Eventually the light was seen and the Center received permanent authorization so it is now permanently a part of the Library of Congress and goes through the appropriations process every year, along with the rest of the Library. The librarian, Dr. Billington, initiated some projects which he felt the Center was especially equipped to handle, such as the Veterans History Project which was designed to document the stories of all of America's War Veterans, something like 19 million of them at the time the legislation was passed. That has been a flagship program. There was his initiative of local legacies also, when the bicentennial came up to document traditions in all of the states and there was huge participation. But it just showed how the incredible staff at the American Folklife Center could rise to that challenge to work with people back home, work with people in Congress, and bring the two together and really as a result, make the library look good in the eyes of Congress, which is not a bad thing.
NEA: Did you know Bess Lomax Hawes?
McCulloh: I was privileged to know Bess, yes indeed. I served on two or three NEA folk arts panels and then met her whenever she came to the American Folklore Society meetings, of course, and really got to know her over the years. She was the most marvelous, truly marvelous remarkable woman. I can see her still with her hair a little frazzled, pushing her glasses up on the top of her head, and during breaks, especially at the panel meetings, just wandering around talking with us and saying, "You know, I wonder what would happen if we thought about doing this?" She would kind of murmur at us and wouldn't you know, when we reconvened the panels, someone would raise a hand and say, "You know, I wonder what would happen if we did thus and so?" as though that person had thought of it themselves out of whole cloth. Bess would sit there and push her glasses up on her head again and say, "You know, that's a wonderful idea." She was very smart, she was very wise. Some years ago I began talking with her about writing her story because she had such an interesting life and accomplished so much and really changed the course of folklore in this country; she was a hero to so many people. She thought about it and said, "Yes I really should do that." Eventually she did and when I was still at the University of Illinois Press, she sent her manuscript in and it was wonderful and I made a few suggestions and she took them under advisement. About that time I retired and so my successor Laurie Matheson had the privilege of working with her and eventually publishing her memoir in 2008 that was called Sing it Pretty and I would commend that to anyone who was interested in Bess, interested in the NEA, or interested in folklore. It's quite a wonderful, readable story and I'm glad that she shared with us what she wanted to share with us. There were things perhaps about her family she might have kept to herself, or possibly things about politics she might have kept to herself. But there is more than enough to inspire all of us to try to do as much as she did in the lives given to us.

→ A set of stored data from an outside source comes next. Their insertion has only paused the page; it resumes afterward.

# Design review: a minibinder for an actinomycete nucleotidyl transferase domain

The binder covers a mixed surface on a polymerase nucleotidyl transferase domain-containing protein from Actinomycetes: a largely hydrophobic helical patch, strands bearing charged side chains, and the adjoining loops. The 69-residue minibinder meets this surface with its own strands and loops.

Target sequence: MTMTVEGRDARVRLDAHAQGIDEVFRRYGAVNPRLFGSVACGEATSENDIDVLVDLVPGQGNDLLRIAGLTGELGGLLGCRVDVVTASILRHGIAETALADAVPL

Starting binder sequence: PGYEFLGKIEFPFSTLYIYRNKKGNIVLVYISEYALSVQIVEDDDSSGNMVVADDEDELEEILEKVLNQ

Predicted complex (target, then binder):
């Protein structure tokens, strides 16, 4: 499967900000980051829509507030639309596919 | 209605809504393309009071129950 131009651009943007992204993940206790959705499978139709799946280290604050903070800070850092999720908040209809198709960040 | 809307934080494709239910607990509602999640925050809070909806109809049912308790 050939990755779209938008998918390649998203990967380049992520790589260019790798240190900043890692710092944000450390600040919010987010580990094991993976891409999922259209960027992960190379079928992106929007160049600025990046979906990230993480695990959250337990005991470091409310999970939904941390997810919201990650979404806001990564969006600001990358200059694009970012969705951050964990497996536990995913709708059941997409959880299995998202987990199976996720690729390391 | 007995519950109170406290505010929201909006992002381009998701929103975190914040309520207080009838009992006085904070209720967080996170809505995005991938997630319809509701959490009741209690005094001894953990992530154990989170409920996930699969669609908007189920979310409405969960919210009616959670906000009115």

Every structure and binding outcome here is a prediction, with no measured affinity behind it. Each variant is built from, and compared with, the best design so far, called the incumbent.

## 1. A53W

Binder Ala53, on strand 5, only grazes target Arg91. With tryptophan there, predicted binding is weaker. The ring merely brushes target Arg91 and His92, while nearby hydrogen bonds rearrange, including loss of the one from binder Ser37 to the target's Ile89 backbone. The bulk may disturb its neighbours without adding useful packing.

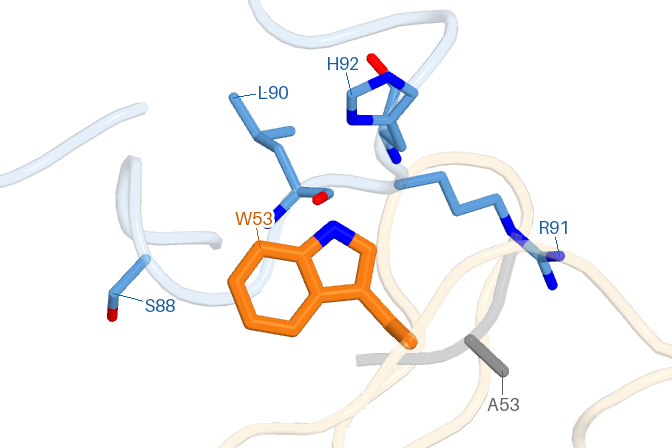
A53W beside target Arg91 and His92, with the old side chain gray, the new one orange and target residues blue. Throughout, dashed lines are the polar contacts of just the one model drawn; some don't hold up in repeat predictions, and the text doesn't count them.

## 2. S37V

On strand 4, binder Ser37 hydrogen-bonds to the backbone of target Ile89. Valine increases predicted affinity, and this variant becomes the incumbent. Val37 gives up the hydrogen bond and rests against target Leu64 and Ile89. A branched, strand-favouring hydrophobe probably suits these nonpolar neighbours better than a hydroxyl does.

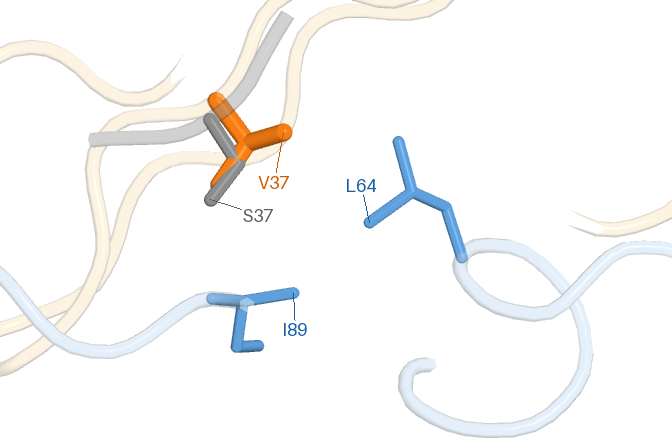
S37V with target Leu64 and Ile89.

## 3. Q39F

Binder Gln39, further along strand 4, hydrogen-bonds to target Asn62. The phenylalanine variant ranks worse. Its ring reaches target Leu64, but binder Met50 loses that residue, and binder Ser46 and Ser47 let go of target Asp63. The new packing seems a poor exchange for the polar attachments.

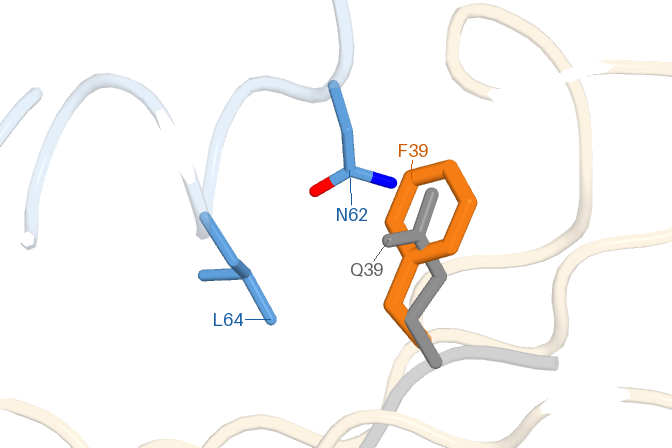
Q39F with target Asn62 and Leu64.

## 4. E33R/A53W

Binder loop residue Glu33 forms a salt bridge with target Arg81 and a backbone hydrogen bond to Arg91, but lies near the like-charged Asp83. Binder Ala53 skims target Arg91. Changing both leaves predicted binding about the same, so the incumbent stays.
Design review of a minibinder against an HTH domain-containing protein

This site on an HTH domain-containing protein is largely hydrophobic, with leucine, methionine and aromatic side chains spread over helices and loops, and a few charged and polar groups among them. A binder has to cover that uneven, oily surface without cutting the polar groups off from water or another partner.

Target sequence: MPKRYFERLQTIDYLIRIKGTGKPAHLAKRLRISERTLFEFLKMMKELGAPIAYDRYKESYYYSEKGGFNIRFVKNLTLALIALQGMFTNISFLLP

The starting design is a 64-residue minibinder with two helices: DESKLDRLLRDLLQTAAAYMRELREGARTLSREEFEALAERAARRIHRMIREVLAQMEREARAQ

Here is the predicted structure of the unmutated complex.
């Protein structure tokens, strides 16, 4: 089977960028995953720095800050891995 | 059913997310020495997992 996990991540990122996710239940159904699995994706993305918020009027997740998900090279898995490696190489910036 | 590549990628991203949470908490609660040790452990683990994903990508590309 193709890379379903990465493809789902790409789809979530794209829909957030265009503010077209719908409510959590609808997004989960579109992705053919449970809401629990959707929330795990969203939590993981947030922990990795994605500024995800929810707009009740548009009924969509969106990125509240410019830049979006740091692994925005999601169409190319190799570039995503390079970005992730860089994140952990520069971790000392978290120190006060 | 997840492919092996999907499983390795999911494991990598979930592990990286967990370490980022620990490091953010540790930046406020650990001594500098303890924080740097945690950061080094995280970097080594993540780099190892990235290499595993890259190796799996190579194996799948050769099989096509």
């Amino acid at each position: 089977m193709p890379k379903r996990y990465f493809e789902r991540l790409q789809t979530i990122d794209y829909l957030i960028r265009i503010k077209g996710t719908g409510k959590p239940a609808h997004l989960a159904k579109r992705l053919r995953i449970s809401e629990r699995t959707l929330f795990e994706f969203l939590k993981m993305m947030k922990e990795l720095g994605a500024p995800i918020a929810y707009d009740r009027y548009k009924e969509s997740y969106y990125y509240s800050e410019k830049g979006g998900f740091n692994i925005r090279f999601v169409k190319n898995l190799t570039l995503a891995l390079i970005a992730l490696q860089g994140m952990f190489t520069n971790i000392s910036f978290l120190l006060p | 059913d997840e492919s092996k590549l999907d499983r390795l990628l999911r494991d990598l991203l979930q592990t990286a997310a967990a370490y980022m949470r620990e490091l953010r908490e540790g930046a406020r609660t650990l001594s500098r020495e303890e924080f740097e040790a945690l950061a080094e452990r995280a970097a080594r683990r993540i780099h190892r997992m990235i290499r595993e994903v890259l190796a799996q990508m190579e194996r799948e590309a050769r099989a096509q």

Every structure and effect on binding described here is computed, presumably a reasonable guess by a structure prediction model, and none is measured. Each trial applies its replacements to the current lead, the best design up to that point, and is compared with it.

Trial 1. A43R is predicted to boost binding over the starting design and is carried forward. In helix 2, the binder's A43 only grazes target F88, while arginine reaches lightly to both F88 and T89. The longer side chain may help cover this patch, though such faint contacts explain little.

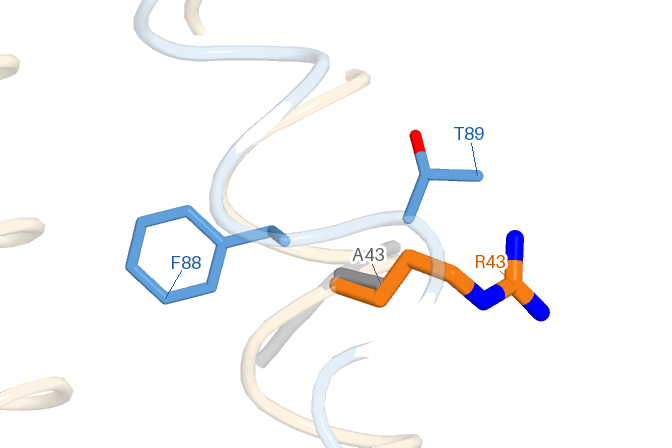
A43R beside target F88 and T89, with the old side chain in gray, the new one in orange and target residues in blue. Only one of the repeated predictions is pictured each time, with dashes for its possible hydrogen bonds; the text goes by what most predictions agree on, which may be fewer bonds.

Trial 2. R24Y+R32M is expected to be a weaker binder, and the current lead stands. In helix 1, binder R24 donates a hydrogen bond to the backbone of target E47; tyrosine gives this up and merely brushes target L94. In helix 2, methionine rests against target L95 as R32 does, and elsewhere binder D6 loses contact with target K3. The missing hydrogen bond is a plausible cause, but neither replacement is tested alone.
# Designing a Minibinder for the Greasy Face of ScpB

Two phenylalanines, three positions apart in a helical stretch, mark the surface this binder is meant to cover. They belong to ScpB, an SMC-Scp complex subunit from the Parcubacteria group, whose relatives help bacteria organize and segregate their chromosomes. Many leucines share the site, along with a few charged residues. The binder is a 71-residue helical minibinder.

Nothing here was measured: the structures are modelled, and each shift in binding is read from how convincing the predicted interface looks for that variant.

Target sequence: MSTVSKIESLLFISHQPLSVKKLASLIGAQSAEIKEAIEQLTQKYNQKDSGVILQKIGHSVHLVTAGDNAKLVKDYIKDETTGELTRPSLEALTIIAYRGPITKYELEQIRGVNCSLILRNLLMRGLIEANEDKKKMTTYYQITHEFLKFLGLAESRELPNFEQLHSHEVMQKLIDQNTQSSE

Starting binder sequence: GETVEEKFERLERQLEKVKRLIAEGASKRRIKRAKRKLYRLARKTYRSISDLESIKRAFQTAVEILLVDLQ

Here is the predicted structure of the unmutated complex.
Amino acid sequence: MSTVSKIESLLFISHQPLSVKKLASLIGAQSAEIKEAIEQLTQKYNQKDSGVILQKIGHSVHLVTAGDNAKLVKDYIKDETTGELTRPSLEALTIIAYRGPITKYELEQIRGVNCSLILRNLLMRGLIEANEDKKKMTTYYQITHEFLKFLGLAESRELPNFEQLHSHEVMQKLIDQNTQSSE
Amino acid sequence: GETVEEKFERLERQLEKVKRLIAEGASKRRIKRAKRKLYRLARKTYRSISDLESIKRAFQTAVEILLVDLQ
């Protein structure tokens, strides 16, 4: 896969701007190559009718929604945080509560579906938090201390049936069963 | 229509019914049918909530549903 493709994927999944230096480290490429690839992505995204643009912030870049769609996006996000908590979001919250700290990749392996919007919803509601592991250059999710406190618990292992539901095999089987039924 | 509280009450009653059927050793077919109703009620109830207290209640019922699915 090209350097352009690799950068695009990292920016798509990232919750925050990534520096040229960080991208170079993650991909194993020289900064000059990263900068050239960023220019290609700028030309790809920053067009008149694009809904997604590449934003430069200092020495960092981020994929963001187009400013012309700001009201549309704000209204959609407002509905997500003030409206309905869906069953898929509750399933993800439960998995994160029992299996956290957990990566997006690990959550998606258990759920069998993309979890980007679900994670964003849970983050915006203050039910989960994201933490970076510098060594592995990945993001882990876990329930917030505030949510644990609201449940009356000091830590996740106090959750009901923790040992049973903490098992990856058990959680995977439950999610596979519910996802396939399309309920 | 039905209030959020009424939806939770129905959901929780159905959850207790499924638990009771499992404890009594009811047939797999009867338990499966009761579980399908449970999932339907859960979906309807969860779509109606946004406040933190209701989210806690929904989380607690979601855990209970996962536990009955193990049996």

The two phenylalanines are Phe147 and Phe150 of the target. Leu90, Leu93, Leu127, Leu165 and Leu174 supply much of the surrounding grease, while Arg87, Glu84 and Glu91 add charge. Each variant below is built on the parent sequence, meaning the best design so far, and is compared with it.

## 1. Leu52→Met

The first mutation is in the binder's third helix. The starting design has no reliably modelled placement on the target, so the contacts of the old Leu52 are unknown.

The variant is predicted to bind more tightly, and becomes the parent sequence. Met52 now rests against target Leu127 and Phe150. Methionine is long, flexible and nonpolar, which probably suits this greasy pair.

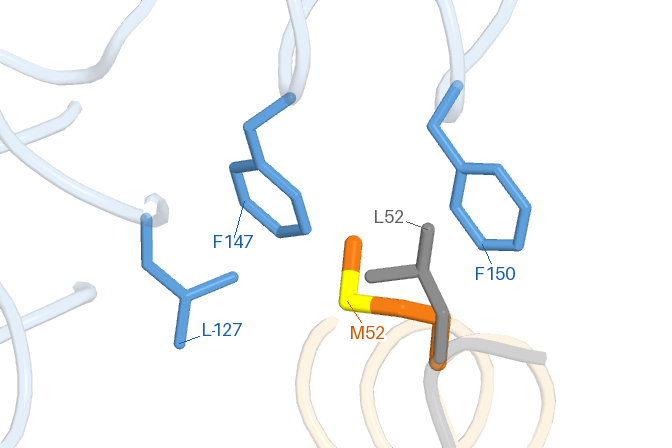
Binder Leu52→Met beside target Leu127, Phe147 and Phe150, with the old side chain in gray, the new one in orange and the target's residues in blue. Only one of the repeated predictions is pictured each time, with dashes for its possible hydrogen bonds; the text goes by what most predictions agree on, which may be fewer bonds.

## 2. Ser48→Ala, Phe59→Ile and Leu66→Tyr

NEA: Since you knew Bess and knew her well, what went through your mind when you got the phone call from Barry Bergey and you were told that you would be receiving the Bess Lomax Hawes Award?
McCulloh: When Barry laid that news on me, he sent me reeling. It is such an honor to have an award named for Bess, and to have that association with her. It's an honor I can't even begin to describe. As I said, she was a hero of mine and I wish she were here so that I could thank her personally. Maybe she's smiling down, we don't know.